After years as Windows only user, I came to the Mac shortly before Lion was released last summer. I was still so new to Mac OS at that time that I failed to notice many of the changes from Snow Leopard to Lion. I did notice the removal color from the icons in the Finder sidebar, however. Like many, I found the loss of color made it more difficult for me to quickly find the icon I wanted. The icons just blended in together more than they did before.
The color is still there. If you look under the Go Menu in Finder, the icons still show in full color. Apple described the change as designed was to reduce emphasis on the interface in favor of content. While effective for that, the loss of contrast didn’t seem worth the tradeoff. As usual, developers stepped in to restore what they saw as lost functionality. SideEffects restores color to the icons Finder Sidebar. How well does it work? Let’s see.
What Is SideEffects
Though adding color back to Finder might seem like a simple change, there are three components required to work this magic. SideEffects packages them into one simple installation. First SideEffects packages the Finder plugin framework SIMBL. This framework simplifies the development of plugins and tweaks to other applications such as Finder. SideEffects then installs a SIMBL based plugin, ColorfulSidebar, that colorizes the sidebar in Finder. It also takes care of restarting Finder to allow the new framework and plugin to take effect.
All of these are things you could install and run on your own, but SideEffects puts them in one simple package that makes it simple to get everything installed.

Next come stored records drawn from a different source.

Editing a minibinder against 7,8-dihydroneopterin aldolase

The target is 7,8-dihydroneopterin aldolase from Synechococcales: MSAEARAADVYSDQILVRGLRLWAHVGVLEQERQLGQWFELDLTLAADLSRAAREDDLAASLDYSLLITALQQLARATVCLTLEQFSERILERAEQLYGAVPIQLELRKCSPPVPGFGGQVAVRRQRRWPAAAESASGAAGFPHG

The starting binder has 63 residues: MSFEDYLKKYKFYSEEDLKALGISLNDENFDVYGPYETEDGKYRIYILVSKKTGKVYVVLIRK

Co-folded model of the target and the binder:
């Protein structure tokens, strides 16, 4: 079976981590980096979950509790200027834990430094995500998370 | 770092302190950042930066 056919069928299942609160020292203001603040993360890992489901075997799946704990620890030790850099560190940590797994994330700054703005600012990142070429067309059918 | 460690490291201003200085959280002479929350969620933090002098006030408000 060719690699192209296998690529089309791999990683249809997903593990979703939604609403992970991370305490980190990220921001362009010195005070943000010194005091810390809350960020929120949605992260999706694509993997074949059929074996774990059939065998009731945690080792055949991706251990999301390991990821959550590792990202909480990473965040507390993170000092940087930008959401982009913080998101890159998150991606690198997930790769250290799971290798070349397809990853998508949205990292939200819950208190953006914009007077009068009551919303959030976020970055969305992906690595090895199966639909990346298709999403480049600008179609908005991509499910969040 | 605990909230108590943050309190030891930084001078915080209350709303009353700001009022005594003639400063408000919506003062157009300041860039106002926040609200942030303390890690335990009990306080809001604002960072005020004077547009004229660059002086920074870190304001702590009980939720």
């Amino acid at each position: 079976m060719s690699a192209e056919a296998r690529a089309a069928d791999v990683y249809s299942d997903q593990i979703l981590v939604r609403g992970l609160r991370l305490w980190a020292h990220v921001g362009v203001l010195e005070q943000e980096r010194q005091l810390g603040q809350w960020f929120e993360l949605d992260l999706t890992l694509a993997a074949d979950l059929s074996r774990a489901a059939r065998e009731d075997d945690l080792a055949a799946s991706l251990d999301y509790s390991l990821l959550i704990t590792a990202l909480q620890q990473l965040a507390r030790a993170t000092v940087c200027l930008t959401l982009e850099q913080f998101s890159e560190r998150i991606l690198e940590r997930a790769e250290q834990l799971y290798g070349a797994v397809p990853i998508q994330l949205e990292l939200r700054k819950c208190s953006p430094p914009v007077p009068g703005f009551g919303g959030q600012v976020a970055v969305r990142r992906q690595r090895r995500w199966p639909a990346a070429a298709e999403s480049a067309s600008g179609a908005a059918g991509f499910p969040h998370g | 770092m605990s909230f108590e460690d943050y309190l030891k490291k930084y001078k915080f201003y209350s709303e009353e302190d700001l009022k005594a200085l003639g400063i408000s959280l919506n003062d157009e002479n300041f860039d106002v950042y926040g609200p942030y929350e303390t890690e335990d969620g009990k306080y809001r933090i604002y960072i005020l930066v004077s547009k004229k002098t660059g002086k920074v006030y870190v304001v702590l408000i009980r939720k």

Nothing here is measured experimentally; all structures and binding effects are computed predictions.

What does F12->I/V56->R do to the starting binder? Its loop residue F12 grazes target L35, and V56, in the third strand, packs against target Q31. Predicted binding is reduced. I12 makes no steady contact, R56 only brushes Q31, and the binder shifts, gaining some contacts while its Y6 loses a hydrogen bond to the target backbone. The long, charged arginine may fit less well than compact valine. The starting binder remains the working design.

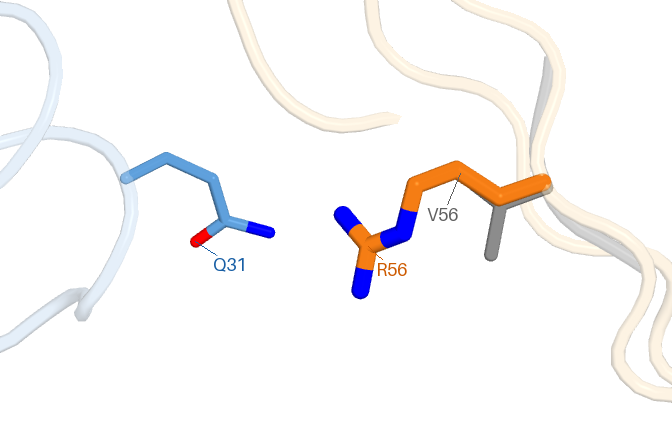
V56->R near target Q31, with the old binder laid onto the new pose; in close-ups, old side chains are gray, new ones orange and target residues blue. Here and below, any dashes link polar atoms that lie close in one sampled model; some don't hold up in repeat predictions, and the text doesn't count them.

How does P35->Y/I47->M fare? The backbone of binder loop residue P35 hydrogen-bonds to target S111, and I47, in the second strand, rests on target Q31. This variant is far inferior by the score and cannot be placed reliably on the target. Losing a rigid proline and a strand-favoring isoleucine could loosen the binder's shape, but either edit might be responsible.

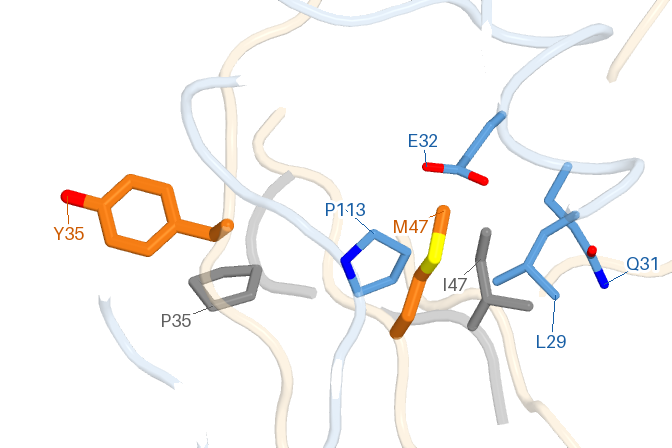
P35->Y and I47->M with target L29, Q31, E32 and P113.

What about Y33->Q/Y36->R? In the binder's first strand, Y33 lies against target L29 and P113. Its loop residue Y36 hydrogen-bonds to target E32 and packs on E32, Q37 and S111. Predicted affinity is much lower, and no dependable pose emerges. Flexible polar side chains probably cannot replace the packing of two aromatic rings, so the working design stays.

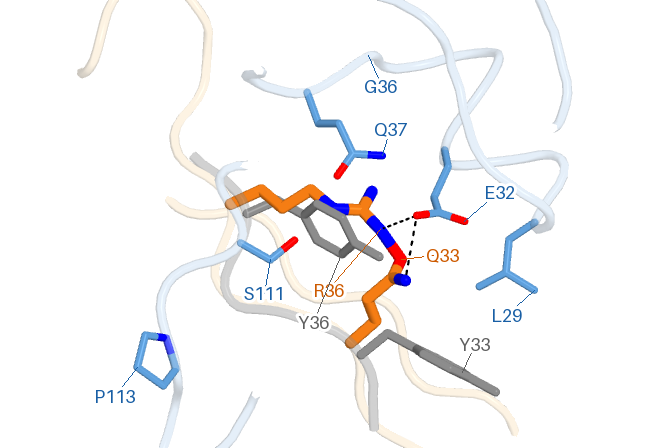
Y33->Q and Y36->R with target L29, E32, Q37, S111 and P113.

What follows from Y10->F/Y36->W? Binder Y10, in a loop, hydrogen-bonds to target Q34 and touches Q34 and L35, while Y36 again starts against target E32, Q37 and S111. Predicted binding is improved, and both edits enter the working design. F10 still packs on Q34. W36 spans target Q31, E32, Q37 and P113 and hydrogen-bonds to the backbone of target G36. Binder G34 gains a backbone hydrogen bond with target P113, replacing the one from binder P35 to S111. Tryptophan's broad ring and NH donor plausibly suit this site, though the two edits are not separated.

Getting and Installing SideEffects
You download SideEffects as a disk package and have two choices. The SideEffects installer installs the applications to run on each login or reboot meaning you’ll always have color icons. The SideFX installer just brings color to you sidebar until you logout or shut down your Mac. If you experience problems or simply tire of the addition of color, there is an uninstaller included which removes the plugins and framework from your computer.
When you launch the installer, the first two installation screen provide some information on the application and project. Also note that if you use the TotalFinder plugin as I do, then you must make one change to the installation. On the install screen, you must choose the Customize Option. Here you must uncheck the RelaunchFinder option and instead check the RelaunchTotalFinder option. As long as you complete this step, I saw no conflicts between TotalFinder and SideEffects.

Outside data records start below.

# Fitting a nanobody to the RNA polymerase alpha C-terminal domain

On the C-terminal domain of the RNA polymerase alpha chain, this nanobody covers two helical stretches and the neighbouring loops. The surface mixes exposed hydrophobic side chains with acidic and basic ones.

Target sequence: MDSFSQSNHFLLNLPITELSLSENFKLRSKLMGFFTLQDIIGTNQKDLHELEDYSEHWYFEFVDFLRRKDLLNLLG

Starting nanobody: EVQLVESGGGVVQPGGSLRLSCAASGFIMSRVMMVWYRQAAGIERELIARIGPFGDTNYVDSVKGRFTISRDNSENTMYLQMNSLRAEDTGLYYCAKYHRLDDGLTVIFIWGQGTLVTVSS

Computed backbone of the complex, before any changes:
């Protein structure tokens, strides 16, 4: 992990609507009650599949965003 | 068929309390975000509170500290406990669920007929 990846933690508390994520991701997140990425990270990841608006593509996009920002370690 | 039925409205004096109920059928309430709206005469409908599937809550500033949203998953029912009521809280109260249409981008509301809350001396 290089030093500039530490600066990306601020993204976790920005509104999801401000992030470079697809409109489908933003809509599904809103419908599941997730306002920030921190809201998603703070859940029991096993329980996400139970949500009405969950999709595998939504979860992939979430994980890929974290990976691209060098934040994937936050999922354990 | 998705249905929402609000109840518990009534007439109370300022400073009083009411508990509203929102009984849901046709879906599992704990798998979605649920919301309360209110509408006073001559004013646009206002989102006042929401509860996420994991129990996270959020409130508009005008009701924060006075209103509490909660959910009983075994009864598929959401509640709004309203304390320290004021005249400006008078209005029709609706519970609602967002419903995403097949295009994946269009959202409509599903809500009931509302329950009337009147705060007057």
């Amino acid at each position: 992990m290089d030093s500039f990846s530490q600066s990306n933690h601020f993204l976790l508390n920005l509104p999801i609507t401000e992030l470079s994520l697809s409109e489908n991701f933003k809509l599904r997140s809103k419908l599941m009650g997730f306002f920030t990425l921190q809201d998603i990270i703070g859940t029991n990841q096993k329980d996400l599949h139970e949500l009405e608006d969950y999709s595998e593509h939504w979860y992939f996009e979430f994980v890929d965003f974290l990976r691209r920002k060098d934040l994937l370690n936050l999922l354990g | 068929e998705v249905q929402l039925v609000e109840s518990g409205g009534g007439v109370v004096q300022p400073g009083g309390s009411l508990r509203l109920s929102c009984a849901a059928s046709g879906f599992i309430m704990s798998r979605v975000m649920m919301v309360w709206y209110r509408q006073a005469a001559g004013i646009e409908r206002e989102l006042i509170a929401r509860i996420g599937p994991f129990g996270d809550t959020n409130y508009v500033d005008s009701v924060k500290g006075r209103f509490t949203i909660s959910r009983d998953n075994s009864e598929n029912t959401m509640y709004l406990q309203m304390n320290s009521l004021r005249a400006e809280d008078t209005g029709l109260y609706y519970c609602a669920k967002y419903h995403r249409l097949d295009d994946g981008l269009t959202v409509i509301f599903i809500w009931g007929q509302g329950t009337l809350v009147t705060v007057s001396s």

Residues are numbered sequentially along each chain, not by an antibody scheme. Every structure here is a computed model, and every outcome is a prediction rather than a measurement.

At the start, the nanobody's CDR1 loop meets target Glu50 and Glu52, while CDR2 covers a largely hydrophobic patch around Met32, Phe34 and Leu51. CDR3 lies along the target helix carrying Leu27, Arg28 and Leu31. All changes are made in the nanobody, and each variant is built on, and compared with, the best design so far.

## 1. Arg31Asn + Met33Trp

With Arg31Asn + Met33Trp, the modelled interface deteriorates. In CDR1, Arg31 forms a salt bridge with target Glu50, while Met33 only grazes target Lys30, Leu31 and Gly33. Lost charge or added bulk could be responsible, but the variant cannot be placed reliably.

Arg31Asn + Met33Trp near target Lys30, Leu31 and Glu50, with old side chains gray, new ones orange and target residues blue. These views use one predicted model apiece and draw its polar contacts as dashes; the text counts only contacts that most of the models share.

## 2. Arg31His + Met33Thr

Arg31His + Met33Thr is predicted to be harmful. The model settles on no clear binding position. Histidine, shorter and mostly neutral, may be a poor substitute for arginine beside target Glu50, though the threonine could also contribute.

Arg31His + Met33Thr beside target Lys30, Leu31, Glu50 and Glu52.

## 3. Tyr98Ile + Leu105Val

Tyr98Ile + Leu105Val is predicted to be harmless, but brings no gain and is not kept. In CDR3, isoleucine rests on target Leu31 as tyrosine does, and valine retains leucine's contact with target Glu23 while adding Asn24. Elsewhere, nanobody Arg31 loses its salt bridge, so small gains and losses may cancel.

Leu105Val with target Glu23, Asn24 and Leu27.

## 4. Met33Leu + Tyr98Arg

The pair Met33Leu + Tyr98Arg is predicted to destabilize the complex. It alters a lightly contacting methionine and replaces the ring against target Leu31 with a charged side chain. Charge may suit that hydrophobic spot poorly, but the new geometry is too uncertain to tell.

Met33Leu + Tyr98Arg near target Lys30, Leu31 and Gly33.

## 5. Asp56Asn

When the installation completes, it will inform you if everything went smoothly. To confirm switch to Finder and open a new windows and you should see color icons in your sidebar. If not the included ReadMe file includes a few troubleshooting steps. As noted, an uninstaller is added to your Applications folder should you run into problems or simply wish to remove the program. That’s always nice to see when you’re installing something that changes the way your system works.

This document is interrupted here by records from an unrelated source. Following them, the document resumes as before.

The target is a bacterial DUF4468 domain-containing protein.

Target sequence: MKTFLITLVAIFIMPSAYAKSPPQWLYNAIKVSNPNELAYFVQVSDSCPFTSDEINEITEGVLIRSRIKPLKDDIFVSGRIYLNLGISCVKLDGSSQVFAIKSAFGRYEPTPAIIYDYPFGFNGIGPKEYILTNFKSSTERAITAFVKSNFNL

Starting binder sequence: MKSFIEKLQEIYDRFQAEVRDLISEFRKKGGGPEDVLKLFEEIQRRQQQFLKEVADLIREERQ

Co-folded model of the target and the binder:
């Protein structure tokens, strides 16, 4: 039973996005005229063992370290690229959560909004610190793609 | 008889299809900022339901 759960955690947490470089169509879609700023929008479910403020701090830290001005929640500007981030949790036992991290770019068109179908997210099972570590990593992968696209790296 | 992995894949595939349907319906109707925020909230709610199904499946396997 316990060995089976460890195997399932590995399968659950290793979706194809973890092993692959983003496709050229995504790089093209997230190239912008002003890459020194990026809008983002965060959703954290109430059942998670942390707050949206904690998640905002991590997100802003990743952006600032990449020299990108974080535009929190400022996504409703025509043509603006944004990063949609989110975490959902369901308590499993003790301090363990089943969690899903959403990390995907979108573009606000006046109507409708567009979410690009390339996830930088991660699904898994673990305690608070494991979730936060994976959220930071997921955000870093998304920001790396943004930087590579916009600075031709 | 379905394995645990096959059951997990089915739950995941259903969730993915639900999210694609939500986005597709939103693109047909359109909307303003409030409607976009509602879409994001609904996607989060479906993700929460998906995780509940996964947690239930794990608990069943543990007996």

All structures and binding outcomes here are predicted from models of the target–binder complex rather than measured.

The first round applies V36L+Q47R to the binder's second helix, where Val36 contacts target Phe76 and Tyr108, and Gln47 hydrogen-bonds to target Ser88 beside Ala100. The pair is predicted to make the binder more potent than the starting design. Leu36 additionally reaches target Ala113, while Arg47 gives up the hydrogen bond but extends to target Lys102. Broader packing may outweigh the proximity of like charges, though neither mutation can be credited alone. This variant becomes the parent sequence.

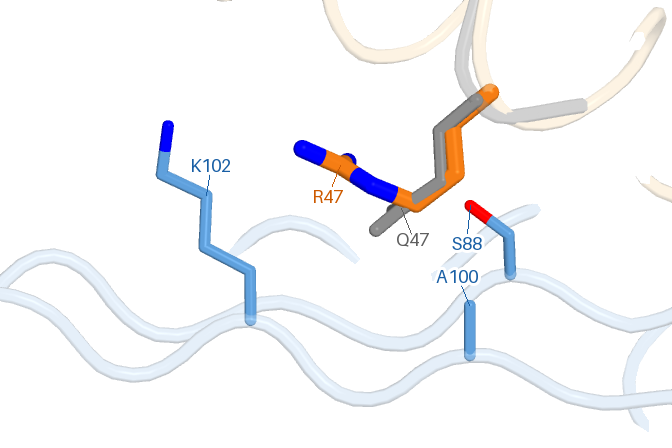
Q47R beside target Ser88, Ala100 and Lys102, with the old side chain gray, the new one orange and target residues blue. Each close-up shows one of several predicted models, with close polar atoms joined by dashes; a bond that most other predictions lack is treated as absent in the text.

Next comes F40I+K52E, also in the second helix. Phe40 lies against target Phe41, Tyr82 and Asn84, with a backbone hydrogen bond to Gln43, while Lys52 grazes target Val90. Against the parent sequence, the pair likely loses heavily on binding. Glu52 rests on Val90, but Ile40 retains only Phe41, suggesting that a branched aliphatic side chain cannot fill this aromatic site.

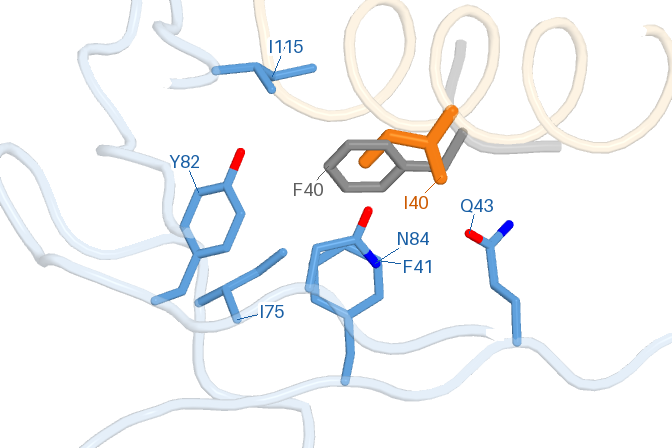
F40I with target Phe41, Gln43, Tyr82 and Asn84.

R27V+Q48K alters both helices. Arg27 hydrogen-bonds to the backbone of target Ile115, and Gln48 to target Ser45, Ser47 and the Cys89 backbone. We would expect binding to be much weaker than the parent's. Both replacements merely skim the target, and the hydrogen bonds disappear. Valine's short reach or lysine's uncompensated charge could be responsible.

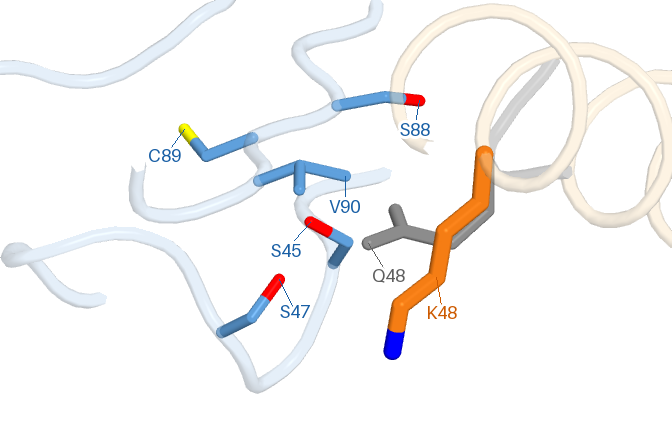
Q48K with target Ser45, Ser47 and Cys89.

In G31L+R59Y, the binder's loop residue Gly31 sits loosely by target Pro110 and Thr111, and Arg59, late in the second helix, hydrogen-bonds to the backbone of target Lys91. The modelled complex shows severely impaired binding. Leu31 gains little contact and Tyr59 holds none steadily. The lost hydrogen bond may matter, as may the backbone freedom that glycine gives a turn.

While I ran into no problems while installing or using the program, there are some rough edges. It would be nice if it could automatically detect TotalFinder removing the need to manually change that option. It would also be nice if the program could change between always colorizing the sidebar and just until the next reboot as an option instead of requiring the installation of a custom version.
The developer has not signed the application with a certificate, meaning you may have to work on Mountain Lion by either allowing any application to install or right clicking and choose open to get the option to install anyway. The author notes on the SideEffects web site that he’s applied for a certificate for the application, which will hopefully fix this in future versions.
The are a few things to keep in mind before running this on your daily machine. First, this is still beta software. As the documentation itself notes, “it is an experiment in which you are a tester (which means your Mac is the guinea pig).” I saw no issues running in, but if you’re not comfortable with your Mac being a guinea pig you may want to wait until the software matures and is tested a bit more before installing this on your primary or only computer.
There is also a concern on the use of SIMBL. While a popular and well developed plugin, it is not supported on either Lion or Mountain Lion. The author has noted he has no plans to update for either version of OS X. While the framework still works well and causes few problems, there is the potential for a chance in Mac OS to break things.
Is it worth it? While it is just a color tweak, I did find that I could find the right icon faster in the sidebar once I’d installed the change. For the experienced user who missed color in the Finder sidebar, give SideEffects a try and see how it works for you. Less experienced or users worried about running beta software might want to wait a bit for the project to mature.